Ouch! Oops! Comes to Loyola


The Year

As students participate in events like spikeball or just hanging around school, they are encourage to use the “ouch/oops” method. But will it work?

Lily Scott, Writer

After a chaotic and somewhat isolated summer, students are returning to Loyola to follow a new schedule. Along with the schedule, many other ideas and things have been implemented, or are encouraged to be implemented within the school. One of these things is the “Ouch” “Oops!” method. 

The “Ouch” “Oops!” method is designed to encourage students to speak up about topics that could possibly offend their classmates. Say a student says something such as, “That’s so gay.” Another student can say “ouch” in order to create conversation or let that other person know that what they said can be taken as offensive. This method is fairly new and was introduced to all the students during their orientation. Within the student body, there are some who see that there is potential within using this, and some who don’t. 

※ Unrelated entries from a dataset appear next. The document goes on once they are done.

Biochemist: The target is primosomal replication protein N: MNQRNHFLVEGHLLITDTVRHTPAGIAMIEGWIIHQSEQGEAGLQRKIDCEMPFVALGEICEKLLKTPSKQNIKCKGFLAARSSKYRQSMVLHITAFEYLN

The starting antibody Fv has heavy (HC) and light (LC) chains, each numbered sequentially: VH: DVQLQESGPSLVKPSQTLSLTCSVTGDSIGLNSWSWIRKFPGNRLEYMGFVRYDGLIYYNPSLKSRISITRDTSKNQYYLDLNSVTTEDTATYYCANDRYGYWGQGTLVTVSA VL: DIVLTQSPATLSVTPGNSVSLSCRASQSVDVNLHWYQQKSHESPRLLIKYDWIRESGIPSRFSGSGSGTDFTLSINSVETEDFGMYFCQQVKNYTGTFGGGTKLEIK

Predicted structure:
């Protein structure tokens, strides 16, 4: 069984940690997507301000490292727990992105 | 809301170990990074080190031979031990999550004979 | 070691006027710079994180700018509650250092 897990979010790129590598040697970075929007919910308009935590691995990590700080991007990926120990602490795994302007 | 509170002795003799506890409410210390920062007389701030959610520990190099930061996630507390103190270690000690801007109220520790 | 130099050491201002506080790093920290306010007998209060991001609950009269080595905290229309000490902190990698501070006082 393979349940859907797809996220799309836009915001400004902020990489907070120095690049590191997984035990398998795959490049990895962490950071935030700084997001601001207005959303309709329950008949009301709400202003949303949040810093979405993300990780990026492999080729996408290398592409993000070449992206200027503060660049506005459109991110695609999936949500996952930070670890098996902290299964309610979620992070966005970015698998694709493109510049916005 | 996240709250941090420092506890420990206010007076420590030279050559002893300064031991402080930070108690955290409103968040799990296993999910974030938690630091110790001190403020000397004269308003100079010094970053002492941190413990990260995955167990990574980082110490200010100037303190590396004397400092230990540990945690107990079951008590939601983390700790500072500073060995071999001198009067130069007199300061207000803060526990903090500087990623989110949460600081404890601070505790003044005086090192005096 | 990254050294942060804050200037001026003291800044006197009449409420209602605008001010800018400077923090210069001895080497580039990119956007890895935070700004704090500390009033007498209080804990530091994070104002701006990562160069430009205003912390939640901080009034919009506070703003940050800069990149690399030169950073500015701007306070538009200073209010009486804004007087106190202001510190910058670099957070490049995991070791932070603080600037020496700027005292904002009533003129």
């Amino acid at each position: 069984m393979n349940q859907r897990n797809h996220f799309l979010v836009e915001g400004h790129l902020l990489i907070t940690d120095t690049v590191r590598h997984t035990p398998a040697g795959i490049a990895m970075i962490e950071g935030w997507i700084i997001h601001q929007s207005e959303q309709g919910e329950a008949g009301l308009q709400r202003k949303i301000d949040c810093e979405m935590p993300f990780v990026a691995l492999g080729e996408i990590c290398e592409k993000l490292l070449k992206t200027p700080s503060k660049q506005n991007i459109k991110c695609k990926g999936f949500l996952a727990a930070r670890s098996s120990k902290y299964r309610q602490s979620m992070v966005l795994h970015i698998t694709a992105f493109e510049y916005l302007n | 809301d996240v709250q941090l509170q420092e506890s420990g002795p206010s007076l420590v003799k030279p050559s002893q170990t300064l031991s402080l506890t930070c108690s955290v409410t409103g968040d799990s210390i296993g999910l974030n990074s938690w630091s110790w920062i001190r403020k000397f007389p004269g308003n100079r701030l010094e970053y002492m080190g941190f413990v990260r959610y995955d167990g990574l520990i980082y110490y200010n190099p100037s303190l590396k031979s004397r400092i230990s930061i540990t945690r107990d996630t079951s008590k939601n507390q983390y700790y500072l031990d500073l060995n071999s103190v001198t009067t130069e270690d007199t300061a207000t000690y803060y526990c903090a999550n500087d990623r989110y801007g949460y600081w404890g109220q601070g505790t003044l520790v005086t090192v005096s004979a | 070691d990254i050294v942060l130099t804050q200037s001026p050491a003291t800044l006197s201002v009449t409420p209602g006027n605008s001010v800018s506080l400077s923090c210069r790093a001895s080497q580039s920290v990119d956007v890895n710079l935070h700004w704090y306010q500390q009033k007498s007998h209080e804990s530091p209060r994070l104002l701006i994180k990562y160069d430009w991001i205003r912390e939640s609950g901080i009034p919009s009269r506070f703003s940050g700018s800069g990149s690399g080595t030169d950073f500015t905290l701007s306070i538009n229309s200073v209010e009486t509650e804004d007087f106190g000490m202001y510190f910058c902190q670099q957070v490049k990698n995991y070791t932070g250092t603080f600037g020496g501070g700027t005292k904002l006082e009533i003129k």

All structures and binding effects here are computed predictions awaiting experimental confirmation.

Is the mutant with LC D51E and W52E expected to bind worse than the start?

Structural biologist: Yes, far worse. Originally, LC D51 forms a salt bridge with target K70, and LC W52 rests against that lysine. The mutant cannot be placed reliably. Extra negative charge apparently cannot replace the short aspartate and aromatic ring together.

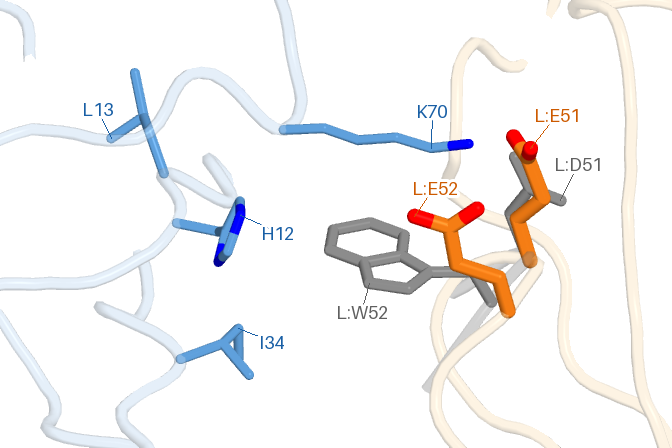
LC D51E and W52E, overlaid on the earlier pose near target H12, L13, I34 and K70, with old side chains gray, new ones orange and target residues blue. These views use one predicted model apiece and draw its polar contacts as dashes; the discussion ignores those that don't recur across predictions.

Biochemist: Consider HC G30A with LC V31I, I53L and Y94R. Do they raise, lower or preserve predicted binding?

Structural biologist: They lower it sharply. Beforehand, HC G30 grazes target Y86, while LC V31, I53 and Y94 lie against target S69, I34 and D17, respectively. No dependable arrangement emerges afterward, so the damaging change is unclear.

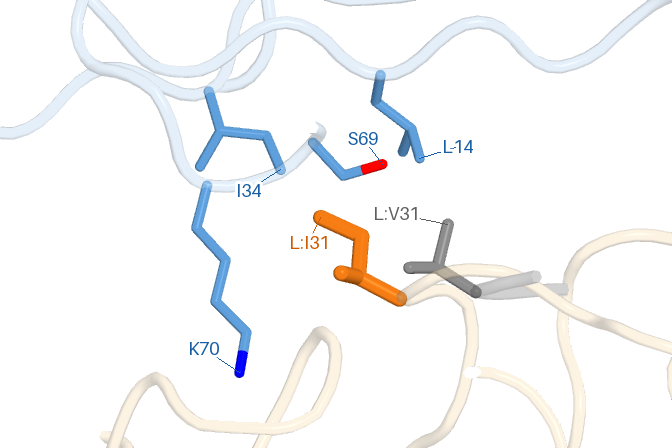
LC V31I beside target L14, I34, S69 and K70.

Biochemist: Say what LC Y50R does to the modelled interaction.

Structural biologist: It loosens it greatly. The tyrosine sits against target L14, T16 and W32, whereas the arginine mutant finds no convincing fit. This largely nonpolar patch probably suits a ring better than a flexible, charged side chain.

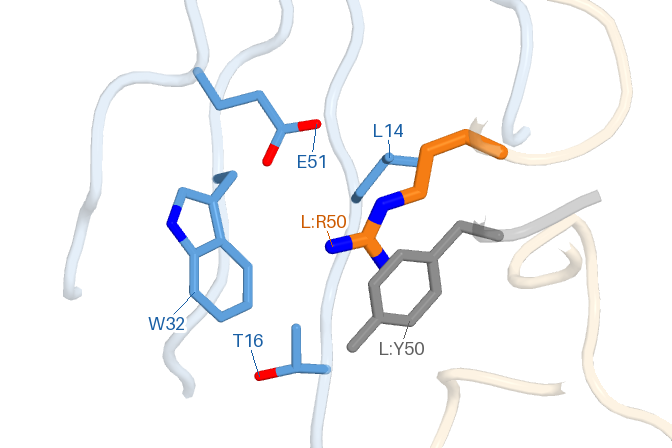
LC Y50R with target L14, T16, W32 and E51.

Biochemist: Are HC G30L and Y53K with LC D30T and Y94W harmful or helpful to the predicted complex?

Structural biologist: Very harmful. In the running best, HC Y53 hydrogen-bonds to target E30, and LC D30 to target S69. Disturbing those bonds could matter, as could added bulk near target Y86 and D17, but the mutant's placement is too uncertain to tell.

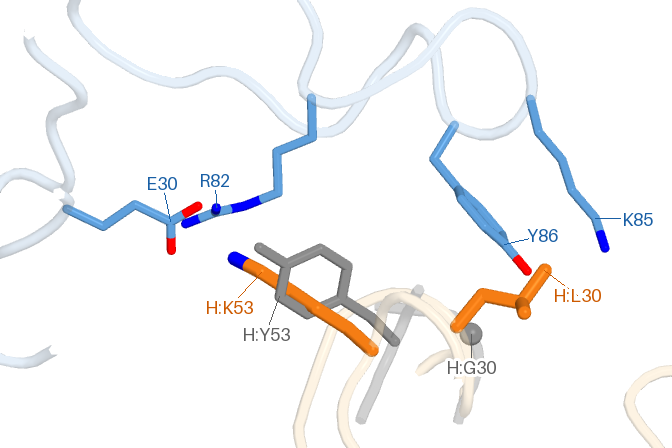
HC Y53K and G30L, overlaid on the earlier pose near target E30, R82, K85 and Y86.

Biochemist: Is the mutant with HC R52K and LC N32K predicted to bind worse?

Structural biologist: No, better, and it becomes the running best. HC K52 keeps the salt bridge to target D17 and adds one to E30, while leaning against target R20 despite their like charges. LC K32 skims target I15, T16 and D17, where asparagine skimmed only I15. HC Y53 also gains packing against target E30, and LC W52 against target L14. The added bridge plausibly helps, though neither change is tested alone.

Senior Michael Morales said that, “I think that it’s not effective because people find it as a joke. I see some people just using it as a joke.”

Senior Joey Paxson also said, “I’ve seen it in use a couple times at Loyola, though I have personally not used it.” When asked about whether it is useful or not Paxson said, “It depends on the group. Some people will use it and others won’t.” 

While having good intentions, this method seems to be less effective than what was expected. During orientation, students were told that Notre Dame Prep was also using the method. However, many think that just because it works there, doesn’t mean that it will work here. 

Sophomore Nathan Matanguihan said, “I think it’s an ok attempt to get students to stand up against microaggressions, but it’s hard to use the method and stand up when an entire group is just ok with someone saying something offensive. Even though I’m only a sophomore I haven’t really seen the people higher up themselves hold people accountable for saying toxic stuff.” 

Junior Jake Chi noted, “in the real world it really doesn’t work like at all because you’re assuming that 14-18 year olds have the capacity to know right from wrong and when to hold themselves accountable. Yes it works on paper in some circumstances, but in the real world and in Loyola especially it has zero chance being majority positive.” 

Recently there has been a normalization of racist and homophobic jokes. Even if they are more normalized, the jokes don’t hurt any less and aren’t any less offensive to people. According to many, this method only seems to work with some groups while others not. 

Many people will be with friends making these jokes and many of the friends will not say anything about it. It does not seem to be a lack of understanding and a lack of knowledge on the subject, but more so a lack of care. Both the lack of care and normalization of the jokes will put a strain on the method as people will start to drift away from it. 

Trying to continue to use this method isn’t impossible, but will be difficult as a majority of the method relies on the students to speak up. In general, the method seems to be a good starting place, but with the normalization of offensive jokes and the lack of speaking up, it won’t be as useful.